Originalmente, todos pensaban que al contribuir con artefactos, tendrían la oportunidad de Forjar el Trípode de Bronce y así tener una oportunidad de obtener el Destino Celestial de Segundo Nivel. ¡Ahora parecía que la otra parte no les daba ninguna oportunidad!
¡Ustedes son solo los inversores minoristas, mientras que la otra parte es el gran jugador!
¡Con una simple contribución de artefactos, podían dominar todo el asunto, sin importar las excusas que dieran!
—¡Ustedes, vigilen bien el altar y no dejen que nadie se acerque!
Ignorando a la multitud frustrada, el Príncipe Shen Ling sonrió levemente, dio dos pasos hacia el altar, agarró la enorme pila de artefactos que tenía delante y los arrojó sobre este.
¡Zumb!
El altar fue envuelto momentáneamente en luz, y un rayo arcoíris descendió del cielo, cayendo sobre los artefactos como si fuera un sedal, levantándolos a todos. Estos artefactos se transformaron en Fuerza pura a lo largo de la colorida corriente, flotando hacia el cielo.
—¡Este es un ritual del alma exitoso!
—Ciertamente, es posible realizar un ritual…
Al ver esta escena, en medio de su ira, todos también soltaron un suspiro de alivio.
Zhou Ji no los había engañado; el método del ritual era realmente viable. Solo era incierto cuánto consumiría al final.
Mientras los artefactos se elevaban hacia el cielo, el Trípode de Bronce de más a la izquierda se estremeció de repente. La pared de roca emitió intensos sonidos de fractura.
De repente, como atraído por una fuerza, el Trípode de Bronce se liberó de la pared de roca y cayó en picado directamente hacia la multitud.
—Maravilloso…
Con los ojos iluminados, el Príncipe Shen Ling se apresuró a recibirlo.
Los demás vieron caer el Trípode de Bronce y quisieron extender la mano para arrebatárselo, pero al final se detuvieron.
Ya lo habían acordado hace un momento. Incluso si no habían contribuido con ningún artefacto, por no hablar del posible castigo de las reglas, tal inmoralidad y falta de respeto significaba que, aunque obtuvieran los cuatro Trípodes de Bronce, ¡probablemente no podrían heredar nada!

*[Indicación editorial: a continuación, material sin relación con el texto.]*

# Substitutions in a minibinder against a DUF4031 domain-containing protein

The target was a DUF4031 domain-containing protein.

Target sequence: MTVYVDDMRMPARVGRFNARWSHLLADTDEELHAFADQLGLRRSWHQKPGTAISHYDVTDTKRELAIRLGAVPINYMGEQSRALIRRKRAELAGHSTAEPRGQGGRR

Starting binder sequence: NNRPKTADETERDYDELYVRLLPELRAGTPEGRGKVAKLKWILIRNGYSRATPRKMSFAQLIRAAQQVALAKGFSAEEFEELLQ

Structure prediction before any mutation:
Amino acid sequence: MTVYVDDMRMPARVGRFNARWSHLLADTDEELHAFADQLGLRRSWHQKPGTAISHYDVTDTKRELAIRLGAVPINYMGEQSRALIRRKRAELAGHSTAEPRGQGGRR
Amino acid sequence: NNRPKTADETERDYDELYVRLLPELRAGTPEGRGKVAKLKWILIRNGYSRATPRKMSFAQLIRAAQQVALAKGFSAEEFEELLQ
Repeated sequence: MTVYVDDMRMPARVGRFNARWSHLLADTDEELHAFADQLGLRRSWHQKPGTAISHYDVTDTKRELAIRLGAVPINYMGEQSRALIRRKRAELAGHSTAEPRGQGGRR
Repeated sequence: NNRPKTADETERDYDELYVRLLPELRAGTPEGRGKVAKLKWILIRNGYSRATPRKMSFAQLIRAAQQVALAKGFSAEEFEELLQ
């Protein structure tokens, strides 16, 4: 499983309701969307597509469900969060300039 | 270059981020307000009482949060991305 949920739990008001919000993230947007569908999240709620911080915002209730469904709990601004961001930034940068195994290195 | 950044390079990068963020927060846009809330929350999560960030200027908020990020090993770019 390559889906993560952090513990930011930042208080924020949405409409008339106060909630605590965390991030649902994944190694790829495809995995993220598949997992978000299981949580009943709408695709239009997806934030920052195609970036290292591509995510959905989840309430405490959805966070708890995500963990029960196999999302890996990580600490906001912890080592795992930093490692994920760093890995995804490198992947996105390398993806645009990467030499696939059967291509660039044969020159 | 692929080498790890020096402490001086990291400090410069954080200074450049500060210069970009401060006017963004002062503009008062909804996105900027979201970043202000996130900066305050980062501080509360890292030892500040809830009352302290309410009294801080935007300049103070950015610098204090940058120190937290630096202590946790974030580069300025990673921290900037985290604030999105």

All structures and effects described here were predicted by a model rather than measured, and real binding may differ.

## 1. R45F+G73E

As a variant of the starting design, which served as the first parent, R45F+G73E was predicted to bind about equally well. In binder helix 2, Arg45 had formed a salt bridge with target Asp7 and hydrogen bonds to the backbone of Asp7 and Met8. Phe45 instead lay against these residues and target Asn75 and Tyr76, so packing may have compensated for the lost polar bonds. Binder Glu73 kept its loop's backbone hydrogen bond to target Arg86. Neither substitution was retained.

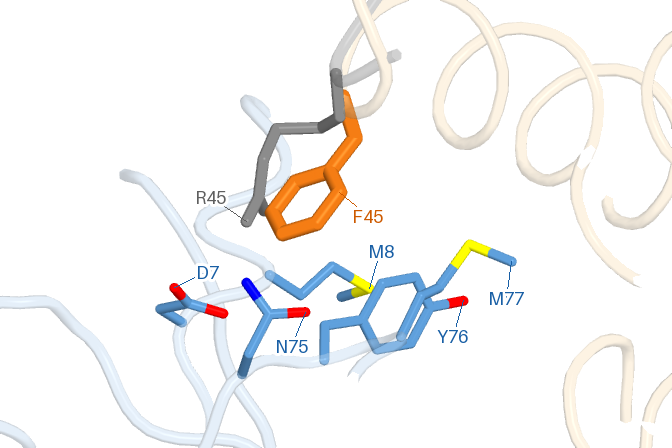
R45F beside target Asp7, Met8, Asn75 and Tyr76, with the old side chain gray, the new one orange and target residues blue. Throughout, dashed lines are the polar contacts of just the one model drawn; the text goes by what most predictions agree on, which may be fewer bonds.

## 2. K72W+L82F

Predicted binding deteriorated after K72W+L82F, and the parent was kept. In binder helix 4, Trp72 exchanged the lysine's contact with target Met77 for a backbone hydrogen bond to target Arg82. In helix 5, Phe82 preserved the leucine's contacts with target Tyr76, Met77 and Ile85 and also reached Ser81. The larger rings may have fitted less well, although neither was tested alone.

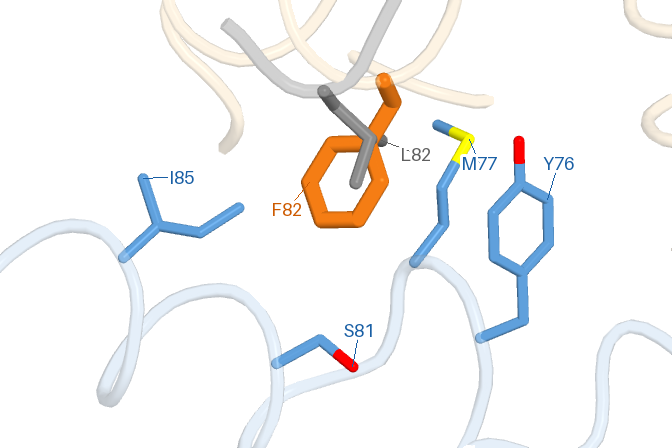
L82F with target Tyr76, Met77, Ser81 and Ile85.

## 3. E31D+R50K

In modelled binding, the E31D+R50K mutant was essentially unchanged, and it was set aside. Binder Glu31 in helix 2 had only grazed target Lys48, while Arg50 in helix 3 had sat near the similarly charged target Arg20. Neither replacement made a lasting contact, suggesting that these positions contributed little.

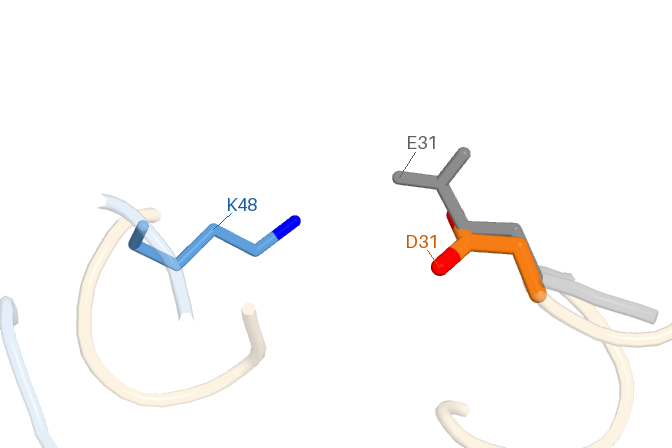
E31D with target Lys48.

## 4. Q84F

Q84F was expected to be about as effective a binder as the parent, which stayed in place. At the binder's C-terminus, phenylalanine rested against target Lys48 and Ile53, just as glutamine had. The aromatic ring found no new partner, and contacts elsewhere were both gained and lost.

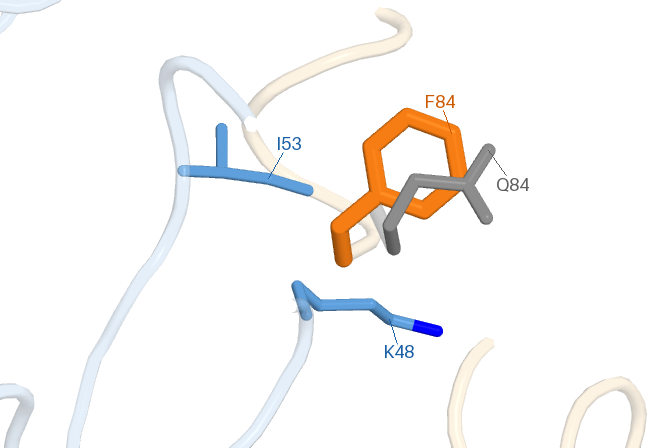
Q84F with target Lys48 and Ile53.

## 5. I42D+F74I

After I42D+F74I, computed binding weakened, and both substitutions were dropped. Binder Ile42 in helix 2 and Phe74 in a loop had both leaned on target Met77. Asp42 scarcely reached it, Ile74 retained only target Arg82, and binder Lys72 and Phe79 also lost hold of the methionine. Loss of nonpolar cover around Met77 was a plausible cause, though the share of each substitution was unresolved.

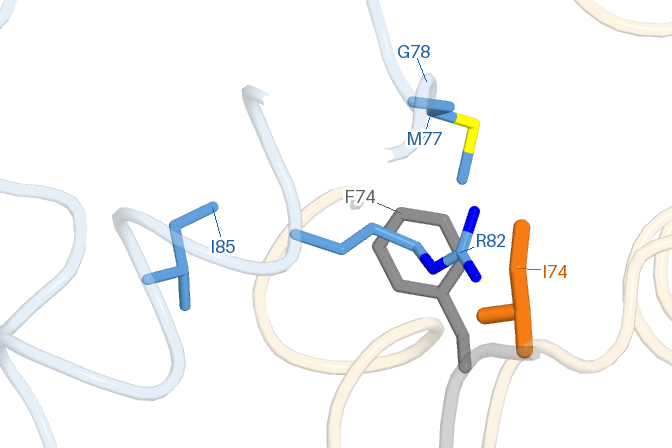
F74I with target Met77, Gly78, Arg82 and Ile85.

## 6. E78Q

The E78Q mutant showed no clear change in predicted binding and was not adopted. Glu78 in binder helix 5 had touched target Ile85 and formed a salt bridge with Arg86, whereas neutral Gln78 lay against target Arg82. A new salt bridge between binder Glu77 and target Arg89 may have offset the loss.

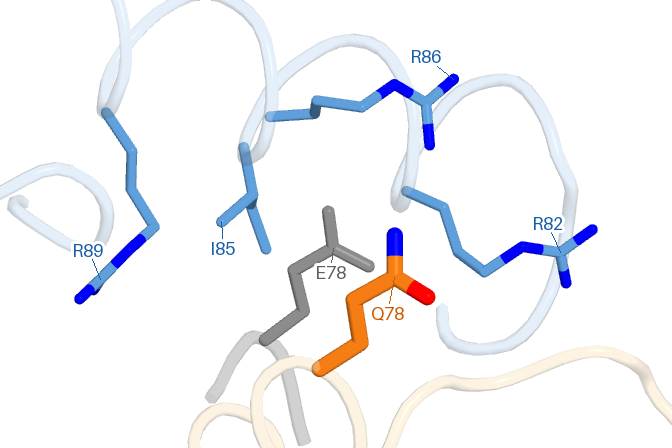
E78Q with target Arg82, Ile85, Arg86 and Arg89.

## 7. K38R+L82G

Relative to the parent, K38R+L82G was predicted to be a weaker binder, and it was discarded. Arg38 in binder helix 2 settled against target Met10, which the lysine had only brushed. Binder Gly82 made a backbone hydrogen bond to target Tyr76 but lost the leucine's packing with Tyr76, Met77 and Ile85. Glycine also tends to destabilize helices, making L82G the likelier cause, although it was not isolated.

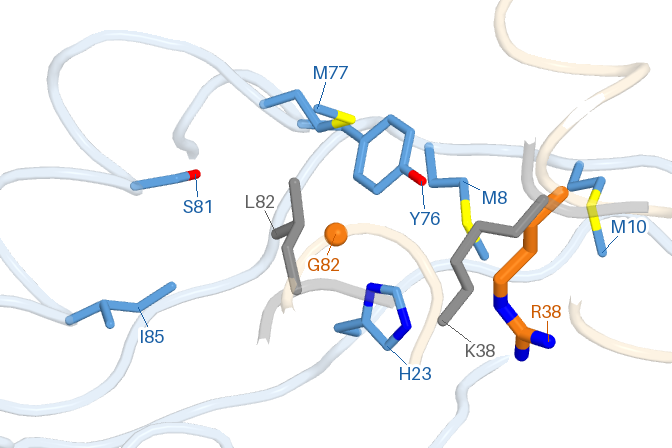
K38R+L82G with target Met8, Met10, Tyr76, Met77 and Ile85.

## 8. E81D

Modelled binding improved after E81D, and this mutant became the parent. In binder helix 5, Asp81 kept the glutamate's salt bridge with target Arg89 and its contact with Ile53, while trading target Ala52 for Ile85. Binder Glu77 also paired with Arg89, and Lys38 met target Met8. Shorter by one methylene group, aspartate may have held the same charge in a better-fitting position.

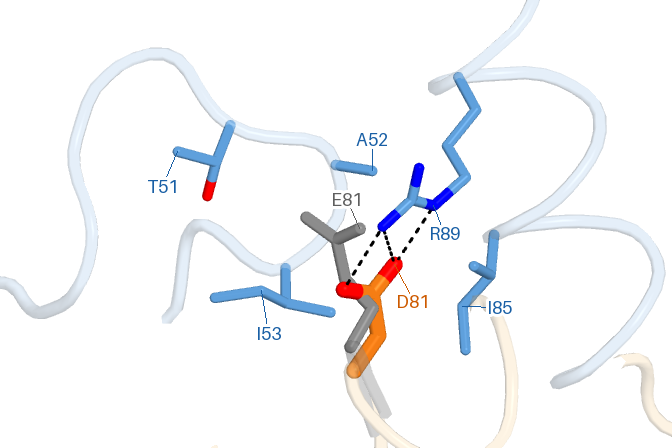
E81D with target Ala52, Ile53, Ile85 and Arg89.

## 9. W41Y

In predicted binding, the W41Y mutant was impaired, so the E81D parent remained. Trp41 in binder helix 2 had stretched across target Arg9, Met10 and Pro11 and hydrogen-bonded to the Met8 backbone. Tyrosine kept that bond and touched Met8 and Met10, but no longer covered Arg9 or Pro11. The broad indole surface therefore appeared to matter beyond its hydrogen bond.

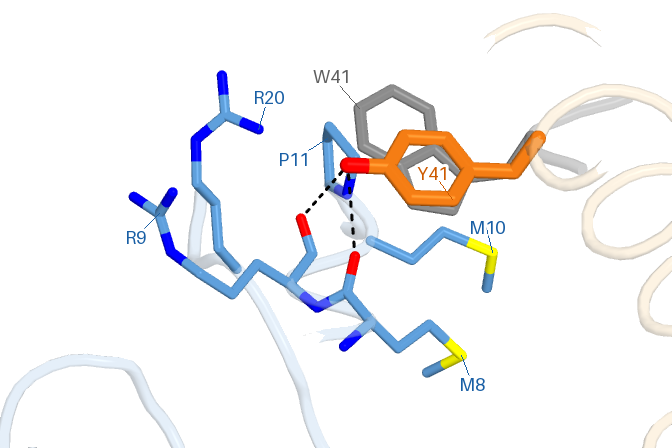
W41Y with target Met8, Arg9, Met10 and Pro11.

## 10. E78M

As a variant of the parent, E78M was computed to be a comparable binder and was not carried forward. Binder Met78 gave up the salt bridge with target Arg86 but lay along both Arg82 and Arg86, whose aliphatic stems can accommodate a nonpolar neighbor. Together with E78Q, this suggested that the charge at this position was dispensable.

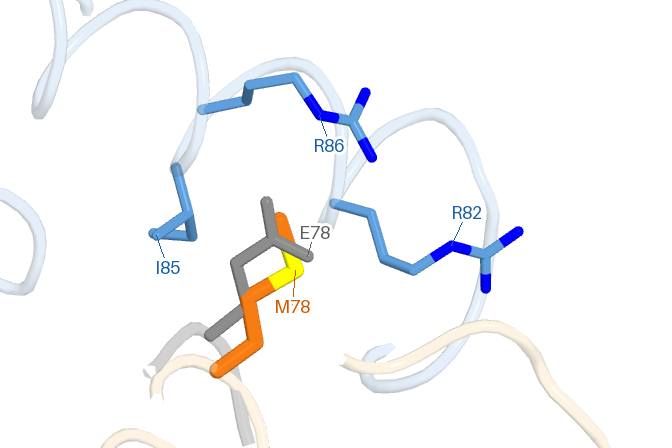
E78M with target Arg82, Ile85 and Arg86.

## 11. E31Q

Arrebatarlo o no… solo podían observar cómo el Príncipe ante ellos obtenía la herencia. En un instante, todos se encontraron en un dilema, sin que Mo Baiye y Shi Yunjing fueran la excepción.
Había una persona que era diferente a ellos, a saber, Zhang Xuan. En este momento, no tenía estas preocupaciones; su mente estaba ocupada por una única duda: ¿adónde se había ido Kong shi del Empíreo?